Instructions for the task ▸ Line by line, copy the data below exactly.

Source information ▸

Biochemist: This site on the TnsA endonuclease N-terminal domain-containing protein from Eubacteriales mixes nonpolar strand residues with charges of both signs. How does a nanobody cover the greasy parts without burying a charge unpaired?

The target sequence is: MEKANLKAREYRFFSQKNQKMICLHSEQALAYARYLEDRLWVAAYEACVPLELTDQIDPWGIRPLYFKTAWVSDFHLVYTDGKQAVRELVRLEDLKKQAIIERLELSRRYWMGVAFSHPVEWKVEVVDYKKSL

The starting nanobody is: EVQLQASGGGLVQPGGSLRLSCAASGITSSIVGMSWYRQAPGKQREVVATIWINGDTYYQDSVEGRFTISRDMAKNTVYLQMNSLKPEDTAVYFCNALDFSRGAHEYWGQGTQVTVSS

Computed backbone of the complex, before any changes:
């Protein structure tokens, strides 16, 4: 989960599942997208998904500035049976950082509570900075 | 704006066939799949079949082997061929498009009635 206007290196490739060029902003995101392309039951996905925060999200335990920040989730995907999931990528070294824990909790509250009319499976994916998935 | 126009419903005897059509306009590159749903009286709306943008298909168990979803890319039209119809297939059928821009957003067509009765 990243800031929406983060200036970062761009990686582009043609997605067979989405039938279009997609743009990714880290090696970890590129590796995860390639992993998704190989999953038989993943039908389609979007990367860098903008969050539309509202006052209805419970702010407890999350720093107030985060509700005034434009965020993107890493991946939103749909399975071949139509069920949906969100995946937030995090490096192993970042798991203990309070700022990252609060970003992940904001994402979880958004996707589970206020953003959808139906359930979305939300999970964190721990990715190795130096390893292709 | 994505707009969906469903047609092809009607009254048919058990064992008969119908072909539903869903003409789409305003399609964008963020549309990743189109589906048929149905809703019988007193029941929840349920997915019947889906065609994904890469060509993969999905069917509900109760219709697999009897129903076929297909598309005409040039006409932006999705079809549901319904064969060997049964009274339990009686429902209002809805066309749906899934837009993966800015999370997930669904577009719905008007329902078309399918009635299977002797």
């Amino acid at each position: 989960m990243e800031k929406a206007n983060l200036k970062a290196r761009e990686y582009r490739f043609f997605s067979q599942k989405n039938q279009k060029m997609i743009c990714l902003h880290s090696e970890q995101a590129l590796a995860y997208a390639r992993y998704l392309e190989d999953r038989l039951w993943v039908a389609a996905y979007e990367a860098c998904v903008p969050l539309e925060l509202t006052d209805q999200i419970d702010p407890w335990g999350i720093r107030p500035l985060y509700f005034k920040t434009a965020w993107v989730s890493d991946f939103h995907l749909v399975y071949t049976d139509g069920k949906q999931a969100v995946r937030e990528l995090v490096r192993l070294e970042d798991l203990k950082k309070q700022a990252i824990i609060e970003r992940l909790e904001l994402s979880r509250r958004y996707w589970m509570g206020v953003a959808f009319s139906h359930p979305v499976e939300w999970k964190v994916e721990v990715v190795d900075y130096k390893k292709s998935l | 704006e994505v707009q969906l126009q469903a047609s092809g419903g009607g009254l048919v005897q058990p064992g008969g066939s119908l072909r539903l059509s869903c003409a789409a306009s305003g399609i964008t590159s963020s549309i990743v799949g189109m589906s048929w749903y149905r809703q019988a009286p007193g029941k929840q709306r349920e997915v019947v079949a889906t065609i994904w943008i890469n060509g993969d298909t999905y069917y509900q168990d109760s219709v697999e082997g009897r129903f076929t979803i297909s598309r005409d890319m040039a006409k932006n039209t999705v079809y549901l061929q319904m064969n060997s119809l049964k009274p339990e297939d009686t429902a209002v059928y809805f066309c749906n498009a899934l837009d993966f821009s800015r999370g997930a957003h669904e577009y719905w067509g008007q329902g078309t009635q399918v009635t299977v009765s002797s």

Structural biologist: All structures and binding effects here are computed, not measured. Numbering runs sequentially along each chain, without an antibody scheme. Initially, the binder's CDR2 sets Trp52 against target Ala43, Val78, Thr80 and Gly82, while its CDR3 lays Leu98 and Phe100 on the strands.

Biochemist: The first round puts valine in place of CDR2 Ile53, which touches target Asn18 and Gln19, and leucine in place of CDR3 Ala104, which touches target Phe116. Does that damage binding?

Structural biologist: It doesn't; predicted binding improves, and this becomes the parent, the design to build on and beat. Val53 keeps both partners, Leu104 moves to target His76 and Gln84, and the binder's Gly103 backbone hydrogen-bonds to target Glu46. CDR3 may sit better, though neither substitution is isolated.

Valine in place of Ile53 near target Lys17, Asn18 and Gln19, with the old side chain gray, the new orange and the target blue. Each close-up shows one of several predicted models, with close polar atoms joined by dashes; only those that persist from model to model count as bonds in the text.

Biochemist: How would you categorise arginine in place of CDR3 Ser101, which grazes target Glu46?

Solution ▸
Biochemist: This site on the TnsA endonuclease N-terminal domain-containing protein from Eubacteriales mixes nonpolar strand residues with charges of both signs. How does a nanobody cover the greasy parts without burying a charge unpaired?

The target sequence is: MEKANLKAREYRFFSQKNQKMICLHSEQALAYARYLEDRLWVAAYEACVPLELTDQIDPWGIRPLYFKTAWVSDFHLVYTDGKQAVRELVRLEDLKKQAIIERLELSRRYWMGVAFSHPVEWKVEVVDYKKSL

The starting nanobody is: EVQLQASGGGLVQPGGSLRLSCAASGITSSIVGMSWYRQAPGKQREVVATIWINGDTYYQDSVEGRFTISRDMAKNTVYLQMNSLKPEDTAVYFCNALDFSRGAHEYWGQGTQVTVSS

Computed backbone of the complex, before any changes:
């Protein structure tokens, strides 16, 4: 989960599942997208998904500035049976950082509570900075 | 704006066939799949079949082997061929498009009635 206007290196490739060029902003995101392309039951996905925060999200335990920040989730995907999931990528070294824990909790509250009319499976994916998935 | 126009419903005897059509306009590159749903009286709306943008298909168990979803890319039209119809297939059928821009957003067509009765 990243800031929406983060200036970062761009990686582009043609997605067979989405039938279009997609743009990714880290090696970890590129590796995860390639992993998704190989999953038989993943039908389609979007990367860098903008969050539309509202006052209805419970702010407890999350720093107030985060509700005034434009965020993107890493991946939103749909399975071949139509069920949906969100995946937030995090490096192993970042798991203990309070700022990252609060970003992940904001994402979880958004996707589970206020953003959808139906359930979305939300999970964190721990990715190795130096390893292709 | 994505707009969906469903047609092809009607009254048919058990064992008969119908072909539903869903003409789409305003399609964008963020549309990743189109589906048929149905809703019988007193029941929840349920997915019947889906065609994904890469060509993969999905069917509900109760219709697999009897129903076929297909598309005409040039006409932006999705079809549901319904064969060997049964009274339990009686429902209002809805066309749906899934837009993966800015999370997930669904577009719905008007329902078309399918009635299977002797």
């Amino acid at each position: 989960m990243e800031k929406a206007n983060l200036k970062a290196r761009e990686y582009r490739f043609f997605s067979q599942k989405n039938q279009k060029m997609i743009c990714l902003h880290s090696e970890q995101a590129l590796a995860y997208a390639r992993y998704l392309e190989d999953r038989l039951w993943v039908a389609a996905y979007e990367a860098c998904v903008p969050l539309e925060l509202t006052d209805q999200i419970d702010p407890w335990g999350i720093r107030p500035l985060y509700f005034k920040t434009a965020w993107v989730s890493d991946f939103h995907l749909v399975y071949t049976d139509g069920k949906q999931a969100v995946r937030e990528l995090v490096r192993l070294e970042d798991l203990k950082k309070q700022a990252i824990i609060e970003r992940l909790e904001l994402s979880r509250r958004y996707w589970m509570g206020v953003a959808f009319s139906h359930p979305v499976e939300w999970k964190v994916e721990v990715v190795d900075y130096k390893k292709s998935l | 704006e994505v707009q969906l126009q469903a047609s092809g419903g009607g009254l048919v005897q058990p064992g008969g066939s119908l072909r539903l059509s869903c003409a789409a306009s305003g399609i964008t590159s963020s549309i990743v799949g189109m589906s048929w749903y149905r809703q019988a009286p007193g029941k929840q709306r349920e997915v019947v079949a889906t065609i994904w943008i890469n060509g993969d298909t999905y069917y509900q168990d109760s219709v697999e082997g009897r129903f076929t979803i297909s598309r005409d890319m040039a006409k932006n039209t999705v079809y549901l061929q319904m064969n060997s119809l049964k009274p339990e297939d009686t429902a209002v059928y809805f066309c749906n498009a899934l837009d993966f821009s800015r999370g997930a957003h669904e577009y719905w067509g008007q329902g078309t009635q399918v009635t299977v009765s002797s």

Structural biologist: All structures and binding effects here are computed, not measured. Numbering runs sequentially along each chain, without an antibody scheme. Initially, the binder's CDR2 sets Trp52 against target Ala43, Val78, Thr80 and Gly82, while its CDR3 lays Leu98 and Phe100 on the strands.

Biochemist: The first round puts valine in place of CDR2 Ile53, which touches target Asn18 and Gln19, and leucine in place of CDR3 Ala104, which touches target Phe116. Does that damage binding?

Structural biologist: It doesn't; predicted binding improves, and this becomes the parent, the design to build on and beat. Val53 keeps both partners, Leu104 moves to target His76 and Gln84, and the binder's Gly103 backbone hydrogen-bonds to target Glu46. CDR3 may sit better, though neither substitution is isolated.

Valine in place of Ile53 near target Lys17, Asn18 and Gln19, with the old side chain gray, the new orange and the target blue. Each close-up shows one of several predicted models, with close polar atoms joined by dashes; only those that persist from model to model count as bonds in the text.

Biochemist: How would you categorise arginine in place of CDR3 Ser101, which grazes target Glu46?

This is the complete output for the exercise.